GJELTENAnd, Ian, what happened next militarily? I mean, this is now December 8, 1941. How does the United States mobilize and get ready for war at this point?
TOLLWell, the situation in the Pacific of course was dominated by the fact that the Japanese had, in the first half hour of the pacific war, knocked all eight battleships of the Pacific fleet out of action. Five would eventually be returned to action but were not available for immediate operations. The attack also wiped out 188 planes mostly on the ground representing about two-thirds of total American military airpower in the Pacific. So the attack was successful and put the Americans on the defensive.
TOLLEven more importantly was in the two weeks that followed that Japanese launched an aerial blitzkrieg all across the Western Pacific that essentially wiped out allied airpower throughout the region. On the first day of the war some eight hours after the attack on Pearl Harbor for example, half of the MacArthur's airpower in the Philippines was destroyed, again mostly on the ground. Similar events in British Malaya.
TOLLAnd so the Americans and the British had underestimated the Japanese to a remarkable degree and found out only in December, 1941 that the Japanese air forces were among the very best in the world.
GJELTENNow you say that the attack -- of course the attack on Pearl Harbor was a surprise and it was devastating. You have an op-ed in the New York Times today where you say that viewed sort of in the large term the attack on Pearl Harbor was from the Japanese point of view a great strategic miscalculation.
TOLLOne of the most spectacular miscalculations in history. And the Japanese admiral who masterminded the attack Isoroku Yamamoto was by kind of a peculiar twist of fate also an opponent of the decision to go to war against the United States at all.
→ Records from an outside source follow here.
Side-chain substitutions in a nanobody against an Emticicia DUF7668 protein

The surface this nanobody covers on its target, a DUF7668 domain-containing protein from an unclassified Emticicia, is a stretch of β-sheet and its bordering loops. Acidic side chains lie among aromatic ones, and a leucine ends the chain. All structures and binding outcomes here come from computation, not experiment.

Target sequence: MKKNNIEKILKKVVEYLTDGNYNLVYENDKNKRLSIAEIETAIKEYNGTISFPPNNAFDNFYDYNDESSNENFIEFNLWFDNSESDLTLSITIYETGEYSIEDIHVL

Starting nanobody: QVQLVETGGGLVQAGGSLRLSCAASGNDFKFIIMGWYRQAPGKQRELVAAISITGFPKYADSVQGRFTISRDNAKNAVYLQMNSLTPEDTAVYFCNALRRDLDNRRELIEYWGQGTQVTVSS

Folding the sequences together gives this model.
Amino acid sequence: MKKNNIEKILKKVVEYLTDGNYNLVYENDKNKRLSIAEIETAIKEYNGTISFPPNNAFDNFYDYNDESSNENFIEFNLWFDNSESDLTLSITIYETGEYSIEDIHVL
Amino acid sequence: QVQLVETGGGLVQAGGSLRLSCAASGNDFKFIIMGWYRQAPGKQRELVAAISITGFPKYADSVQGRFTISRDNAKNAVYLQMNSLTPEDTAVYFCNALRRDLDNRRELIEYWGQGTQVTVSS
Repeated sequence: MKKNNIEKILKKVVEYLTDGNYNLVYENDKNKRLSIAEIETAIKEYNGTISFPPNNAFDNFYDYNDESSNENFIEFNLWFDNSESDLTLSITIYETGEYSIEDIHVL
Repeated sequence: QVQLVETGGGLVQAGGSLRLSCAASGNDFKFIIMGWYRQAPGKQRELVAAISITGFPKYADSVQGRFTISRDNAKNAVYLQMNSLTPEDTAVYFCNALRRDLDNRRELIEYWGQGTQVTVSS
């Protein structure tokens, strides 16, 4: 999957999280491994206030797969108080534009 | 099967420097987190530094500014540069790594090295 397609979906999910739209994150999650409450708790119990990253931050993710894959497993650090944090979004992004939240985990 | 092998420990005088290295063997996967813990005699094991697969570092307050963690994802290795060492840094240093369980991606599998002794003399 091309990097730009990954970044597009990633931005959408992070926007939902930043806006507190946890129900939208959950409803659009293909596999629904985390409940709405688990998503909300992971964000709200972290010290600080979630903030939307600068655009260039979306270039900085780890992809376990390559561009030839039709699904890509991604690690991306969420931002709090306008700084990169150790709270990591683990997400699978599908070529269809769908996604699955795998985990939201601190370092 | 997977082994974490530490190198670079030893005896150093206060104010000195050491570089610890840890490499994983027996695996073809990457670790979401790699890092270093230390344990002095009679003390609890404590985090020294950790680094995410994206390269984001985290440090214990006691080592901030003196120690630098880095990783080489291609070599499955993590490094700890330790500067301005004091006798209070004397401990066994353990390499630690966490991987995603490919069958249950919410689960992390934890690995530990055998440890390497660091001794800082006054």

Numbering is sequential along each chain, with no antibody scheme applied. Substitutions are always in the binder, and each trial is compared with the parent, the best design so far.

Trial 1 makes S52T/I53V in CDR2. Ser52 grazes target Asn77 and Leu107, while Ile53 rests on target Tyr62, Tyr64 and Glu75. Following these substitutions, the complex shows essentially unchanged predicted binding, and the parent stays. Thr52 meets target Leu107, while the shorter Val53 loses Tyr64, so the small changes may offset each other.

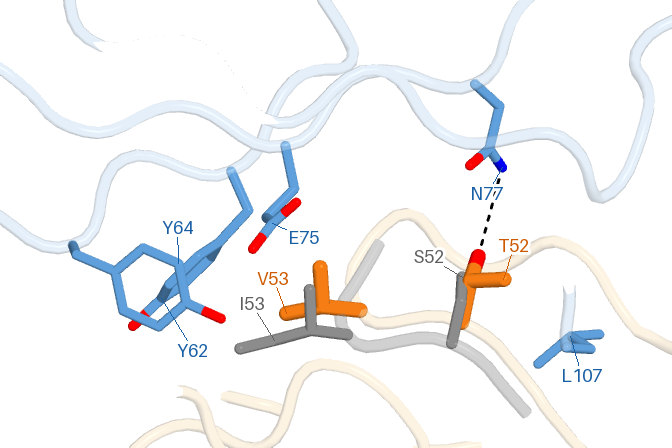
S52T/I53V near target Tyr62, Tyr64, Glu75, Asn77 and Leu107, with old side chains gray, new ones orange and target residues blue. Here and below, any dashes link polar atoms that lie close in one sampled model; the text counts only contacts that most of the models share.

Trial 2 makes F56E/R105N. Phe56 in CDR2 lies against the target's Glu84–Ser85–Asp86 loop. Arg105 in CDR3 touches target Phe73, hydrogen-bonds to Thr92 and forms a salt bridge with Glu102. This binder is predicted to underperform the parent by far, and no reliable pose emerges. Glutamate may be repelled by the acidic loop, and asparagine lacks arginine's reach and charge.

He had foreseen that the war in the Pacific would become a prolonged war of attrition in which the superior productive capacity of the United States really some ten times that of Japan must eventually become the decisive factor in the war.
TOLLAnd so he persistently warned his government not to fight the United States. It was only after he had concluded that war was inevitable that he conceived this plan to launch the war with a surprise attack on Pearl Harbor and really to the point of threatening to tender his resignation if the operation was not approved.
GJELTENI'm Tom Gjelten. You're listening to "The Diane Rehm Show." If you'd like to join us, call 1-800-433-8850 or send an email to firstname.lastname@example.org. Steve, you totally agree with that analysis that this was...
GILLONI completely agree. I think that this is -- the attack on Pearl Harbor was tactically a brilliant operation. But strategically it was perhaps the biggest military blunder of the 20th century. I mean, Japan simply underestimated America's ability to do what Roosevelt said we would do, become the arsenal democracy.
GILLONAnd it becomes -- and I think Pearl Harbor is -- and I'd love to see what Ian says about this -- but I think Pearl Harbor is the turning point, the defining moment of the 20th century. It ends this myth of American isolationism, the idea that we are protected because of these two oceans on either side. It brings the United States into the war. It tips the balance of power in favor of the allies. It allows the United States to grow -- emerge as a global superpower. It sets the foundation for the Cold War. I mean, it's impossible to understand the rest of the 20th century without understanding the strategic blunder of the Japanese attack on Pearl Harbor.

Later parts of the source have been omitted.